在画画方面,沐秋烟从小到大都是神童,她的绘画事业一路顺风顺水,不断攀登更高的山峰,不断创造奇迹。
这是她的骄傲。
她绝对不能丧失她的骄傲!
沐秋烟一声声敲门,“陆念清,你要我怎么做才肯让出医疗室?!”
“砰砰砰——”里面没动静,沐秋烟便固执地继续敲。
却听身后传来陆知宴一道冷厉的声音,“把这个女人弄走,别影响念念治疗!”
马上就有两名保镖上前牵制住沐秋烟的胳膊,不让她再敲门。
“陆知宴,你儿子是装的,”沐秋烟脸上一点血色都没有,“他在装病,他只是想拖延我时间,不让我及时得到治疗!”
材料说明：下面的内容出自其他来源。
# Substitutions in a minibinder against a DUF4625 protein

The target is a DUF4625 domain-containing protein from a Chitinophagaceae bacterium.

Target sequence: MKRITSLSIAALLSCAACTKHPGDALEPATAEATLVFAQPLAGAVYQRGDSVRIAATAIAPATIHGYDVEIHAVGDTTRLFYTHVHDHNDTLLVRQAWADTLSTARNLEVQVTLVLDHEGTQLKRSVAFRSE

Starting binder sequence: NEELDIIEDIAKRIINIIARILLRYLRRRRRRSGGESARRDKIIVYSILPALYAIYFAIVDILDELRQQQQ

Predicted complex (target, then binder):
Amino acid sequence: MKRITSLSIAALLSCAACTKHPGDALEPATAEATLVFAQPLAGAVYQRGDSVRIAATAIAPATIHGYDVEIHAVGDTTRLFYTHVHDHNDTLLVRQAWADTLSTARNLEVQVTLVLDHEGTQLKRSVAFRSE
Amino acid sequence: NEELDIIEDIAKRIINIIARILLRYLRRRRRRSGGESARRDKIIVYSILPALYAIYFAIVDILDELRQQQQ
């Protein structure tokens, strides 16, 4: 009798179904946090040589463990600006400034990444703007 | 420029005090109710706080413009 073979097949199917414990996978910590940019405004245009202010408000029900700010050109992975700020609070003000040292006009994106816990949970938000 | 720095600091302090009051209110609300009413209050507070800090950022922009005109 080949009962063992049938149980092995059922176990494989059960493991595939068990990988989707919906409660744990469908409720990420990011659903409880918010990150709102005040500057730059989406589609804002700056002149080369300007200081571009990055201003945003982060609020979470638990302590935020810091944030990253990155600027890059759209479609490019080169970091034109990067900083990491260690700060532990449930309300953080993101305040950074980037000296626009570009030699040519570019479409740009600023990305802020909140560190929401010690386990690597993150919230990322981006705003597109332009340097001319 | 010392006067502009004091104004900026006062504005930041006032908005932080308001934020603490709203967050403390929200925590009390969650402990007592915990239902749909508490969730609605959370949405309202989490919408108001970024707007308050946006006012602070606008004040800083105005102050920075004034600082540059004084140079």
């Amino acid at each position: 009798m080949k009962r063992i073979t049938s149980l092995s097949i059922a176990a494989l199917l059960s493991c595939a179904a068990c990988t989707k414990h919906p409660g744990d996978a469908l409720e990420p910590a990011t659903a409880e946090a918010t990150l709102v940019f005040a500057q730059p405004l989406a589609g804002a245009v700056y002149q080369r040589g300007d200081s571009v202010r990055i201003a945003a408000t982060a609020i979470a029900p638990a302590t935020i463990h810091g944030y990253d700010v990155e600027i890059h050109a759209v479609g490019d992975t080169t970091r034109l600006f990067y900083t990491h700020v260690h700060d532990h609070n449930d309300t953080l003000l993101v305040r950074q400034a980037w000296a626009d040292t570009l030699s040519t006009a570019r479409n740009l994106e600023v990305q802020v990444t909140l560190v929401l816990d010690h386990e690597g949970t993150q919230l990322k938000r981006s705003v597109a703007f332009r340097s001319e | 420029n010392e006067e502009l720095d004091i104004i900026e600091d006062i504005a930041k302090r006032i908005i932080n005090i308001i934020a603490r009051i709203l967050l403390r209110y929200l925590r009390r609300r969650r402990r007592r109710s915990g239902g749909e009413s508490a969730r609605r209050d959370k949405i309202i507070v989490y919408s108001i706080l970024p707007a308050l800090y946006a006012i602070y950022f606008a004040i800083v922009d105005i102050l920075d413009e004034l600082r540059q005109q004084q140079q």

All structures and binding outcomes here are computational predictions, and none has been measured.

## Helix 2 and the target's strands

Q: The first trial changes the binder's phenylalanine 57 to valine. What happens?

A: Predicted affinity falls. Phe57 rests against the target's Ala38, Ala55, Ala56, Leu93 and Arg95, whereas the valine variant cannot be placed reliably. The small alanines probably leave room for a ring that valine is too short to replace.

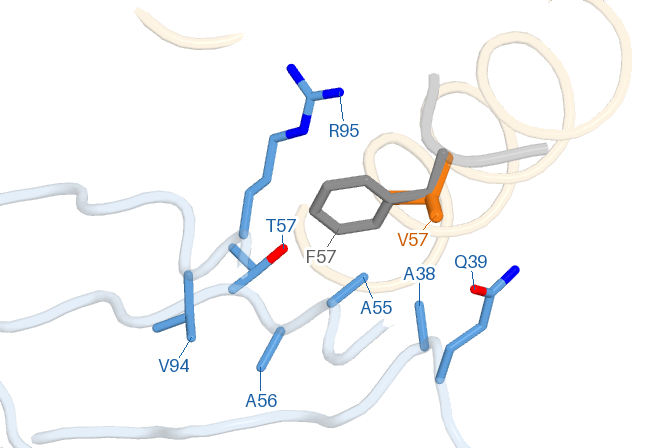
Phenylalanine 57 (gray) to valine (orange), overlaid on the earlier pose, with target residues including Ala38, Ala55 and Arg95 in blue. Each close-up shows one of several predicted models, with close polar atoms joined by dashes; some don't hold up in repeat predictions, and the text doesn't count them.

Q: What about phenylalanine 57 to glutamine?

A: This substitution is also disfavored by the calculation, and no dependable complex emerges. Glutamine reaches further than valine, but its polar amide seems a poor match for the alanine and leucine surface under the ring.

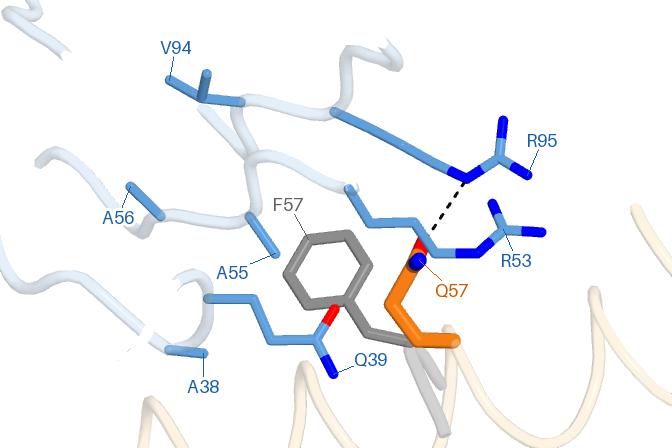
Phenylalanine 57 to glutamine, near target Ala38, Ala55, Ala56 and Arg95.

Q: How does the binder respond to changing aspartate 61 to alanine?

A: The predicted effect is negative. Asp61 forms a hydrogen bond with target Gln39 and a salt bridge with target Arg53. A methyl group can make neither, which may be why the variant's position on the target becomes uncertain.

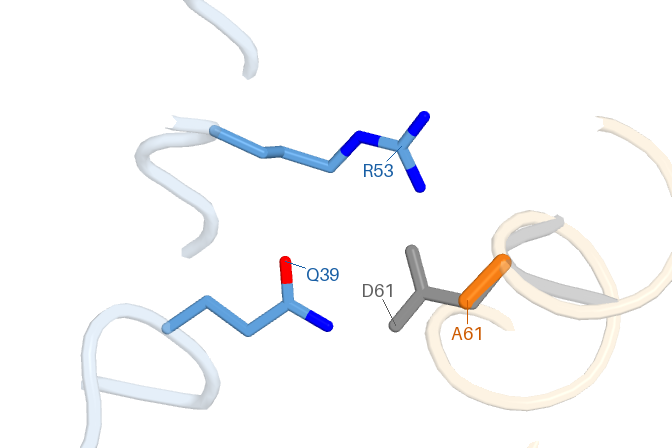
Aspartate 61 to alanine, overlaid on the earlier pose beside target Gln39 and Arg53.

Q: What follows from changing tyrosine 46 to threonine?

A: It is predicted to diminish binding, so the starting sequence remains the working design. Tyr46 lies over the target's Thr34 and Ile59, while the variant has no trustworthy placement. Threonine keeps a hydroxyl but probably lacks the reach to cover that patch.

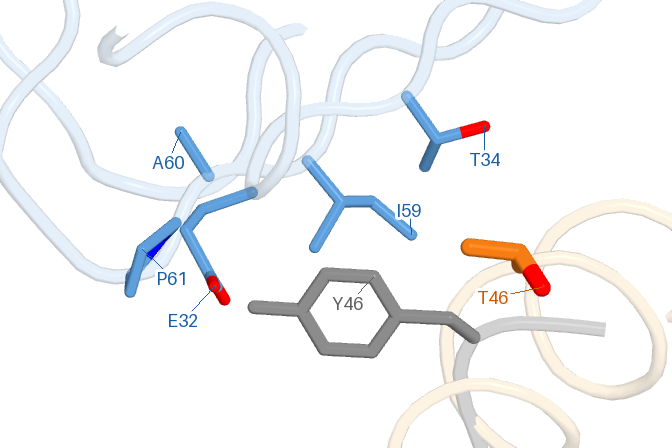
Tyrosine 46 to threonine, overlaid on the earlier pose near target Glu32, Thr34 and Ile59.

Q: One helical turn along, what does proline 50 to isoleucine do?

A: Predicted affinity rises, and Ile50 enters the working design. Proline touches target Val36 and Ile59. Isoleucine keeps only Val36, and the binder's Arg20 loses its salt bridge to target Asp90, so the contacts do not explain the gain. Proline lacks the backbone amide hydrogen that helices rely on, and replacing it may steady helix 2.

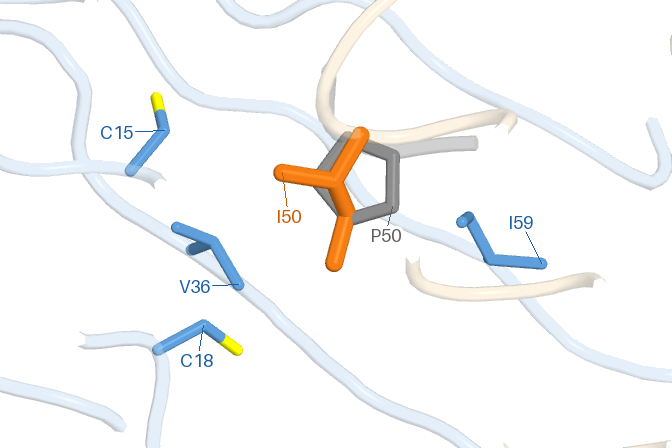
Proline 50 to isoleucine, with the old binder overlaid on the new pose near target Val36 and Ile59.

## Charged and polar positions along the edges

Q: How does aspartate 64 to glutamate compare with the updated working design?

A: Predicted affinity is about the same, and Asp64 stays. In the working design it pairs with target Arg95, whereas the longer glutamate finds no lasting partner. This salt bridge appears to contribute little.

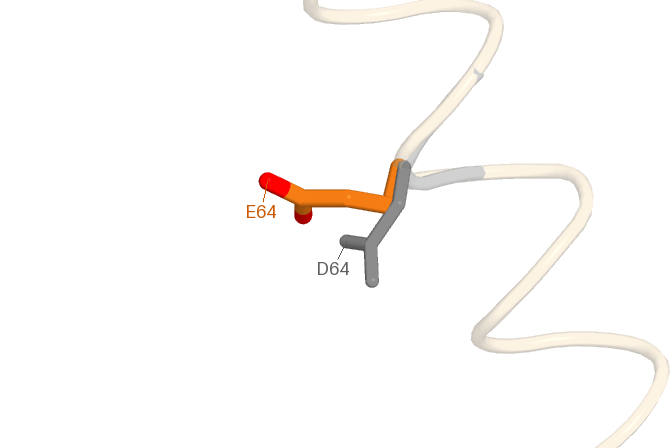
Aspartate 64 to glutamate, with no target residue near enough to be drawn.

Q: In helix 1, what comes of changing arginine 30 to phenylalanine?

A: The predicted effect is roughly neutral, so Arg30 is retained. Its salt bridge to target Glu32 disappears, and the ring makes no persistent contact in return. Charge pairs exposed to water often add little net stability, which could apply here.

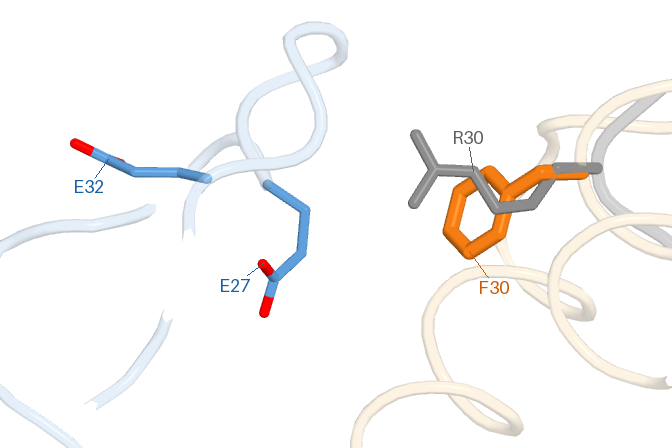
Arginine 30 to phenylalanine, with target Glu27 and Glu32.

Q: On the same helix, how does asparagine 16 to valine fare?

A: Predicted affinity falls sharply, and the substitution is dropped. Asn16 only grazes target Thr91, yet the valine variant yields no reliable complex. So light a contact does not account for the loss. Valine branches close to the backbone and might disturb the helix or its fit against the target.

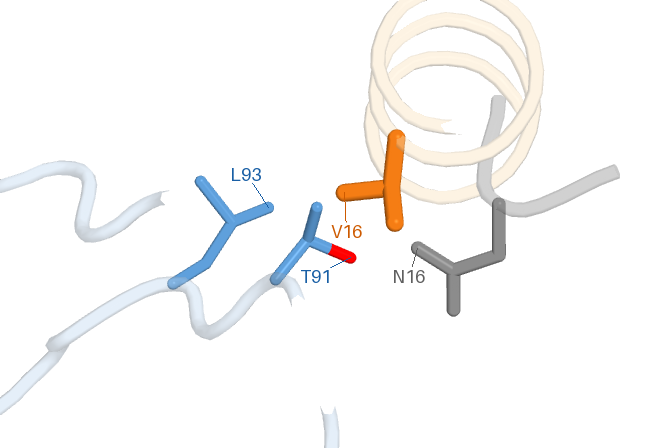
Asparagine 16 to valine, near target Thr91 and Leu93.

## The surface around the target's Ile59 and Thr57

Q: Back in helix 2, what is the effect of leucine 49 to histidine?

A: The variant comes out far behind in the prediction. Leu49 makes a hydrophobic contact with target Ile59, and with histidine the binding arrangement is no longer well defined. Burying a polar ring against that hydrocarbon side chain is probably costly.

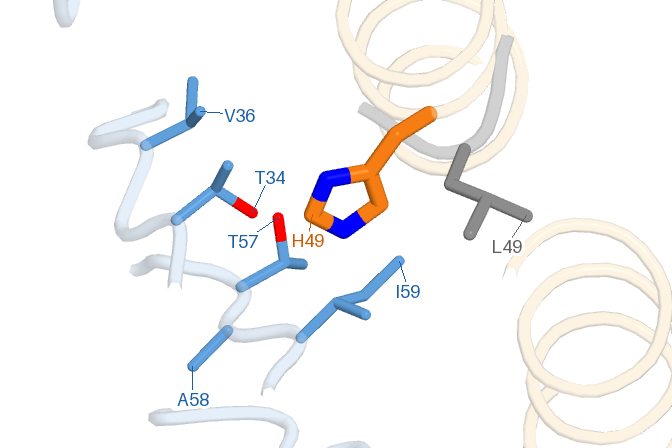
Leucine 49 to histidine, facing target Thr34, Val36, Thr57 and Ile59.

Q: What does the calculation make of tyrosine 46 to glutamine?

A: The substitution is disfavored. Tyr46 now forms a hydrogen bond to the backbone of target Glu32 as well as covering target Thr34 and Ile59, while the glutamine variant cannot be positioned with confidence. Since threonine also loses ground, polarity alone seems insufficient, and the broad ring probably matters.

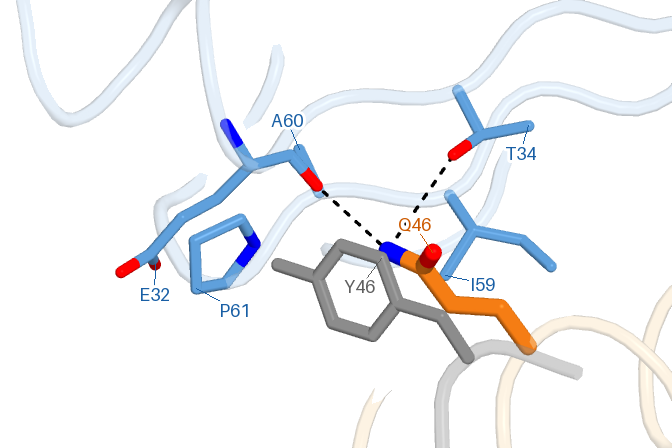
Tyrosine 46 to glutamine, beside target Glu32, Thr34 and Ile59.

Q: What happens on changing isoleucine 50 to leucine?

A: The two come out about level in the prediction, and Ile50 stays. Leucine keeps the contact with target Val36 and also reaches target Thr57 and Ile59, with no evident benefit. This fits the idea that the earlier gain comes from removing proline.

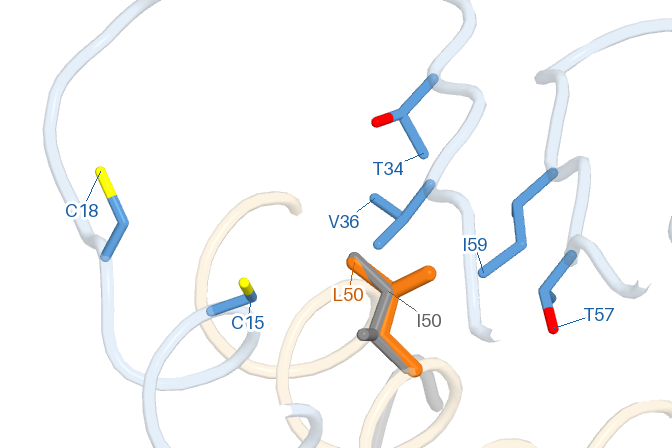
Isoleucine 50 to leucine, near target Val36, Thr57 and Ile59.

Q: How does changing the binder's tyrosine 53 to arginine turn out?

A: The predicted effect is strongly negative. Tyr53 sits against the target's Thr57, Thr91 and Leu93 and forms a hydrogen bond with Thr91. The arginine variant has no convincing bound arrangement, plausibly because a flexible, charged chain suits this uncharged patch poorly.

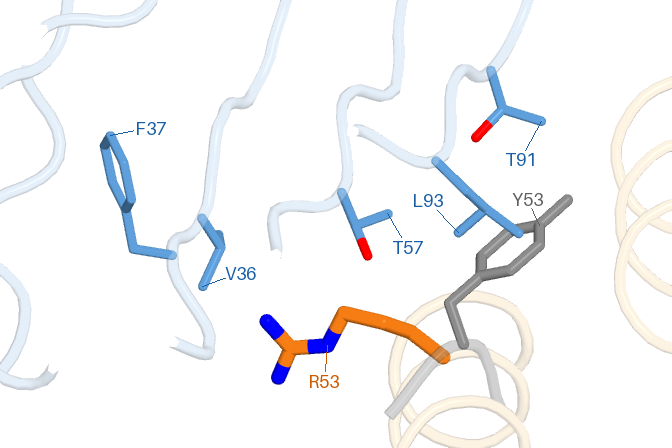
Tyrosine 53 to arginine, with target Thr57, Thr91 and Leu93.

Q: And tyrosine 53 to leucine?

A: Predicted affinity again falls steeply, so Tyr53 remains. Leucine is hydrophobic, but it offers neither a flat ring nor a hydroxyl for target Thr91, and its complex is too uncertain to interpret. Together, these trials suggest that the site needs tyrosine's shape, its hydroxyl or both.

陆知宴危险地眯起眼,那条细长的缝隙里全是愤怒,“沐秋烟,你好大的胆子,也敢诬蔑清清的儿子!”
他转而对两名保镖说,“把这个疯女人给我带走!扔出别墅!不要再让我听到她的鬼叫!”
沐秋烟的心,又凉了几分,她睫毛轻颤,眼里水波摇晃,不敢置信地盯着面前这个残忍至极的男人。
她愣是说不出一句话。
这是失忆前她暗恋的人吗?在她的记忆里,她十八岁开始暗恋的“陆知宴”阳光灿烂,正直果敢,怎么会变成这样?
“带走!”陆知宴催促两名保镖。
保镖领命,立即去办。
两分钟后,沐秋烟被保镖扔出别墅,然后,保镖进屋,他们在里头反锁住大厅的门。
沐秋烟被逗得笑着流泪,这些人都还是人吗?!他们不配做人,他们都是畜生!
她单手支起身体,想要匍匐向前,最后去试试敲开门,只是,她太累了,徒步走回来、碰上混混、又被陆知宴父子俩羞辱,再加上毁掉了手,她没力气向前蠕动一下。
没办法了,即便不想让司落担心,沐秋烟还是给她打了电话,她在痛意中迷迷糊糊拨下一通电话,“落落,帮帮我,清苑……”
告诉对方地址,她连支撑眼皮的力气都没有,手机一滑,从她手中滑落,而她也倒在泥地上,闭上眼睛。
“嫂子?嫂子!沐小姐?沐秋烟!你在听吗?说话,你怎么了?”温润着急的男声徐徐从话筒那边传出。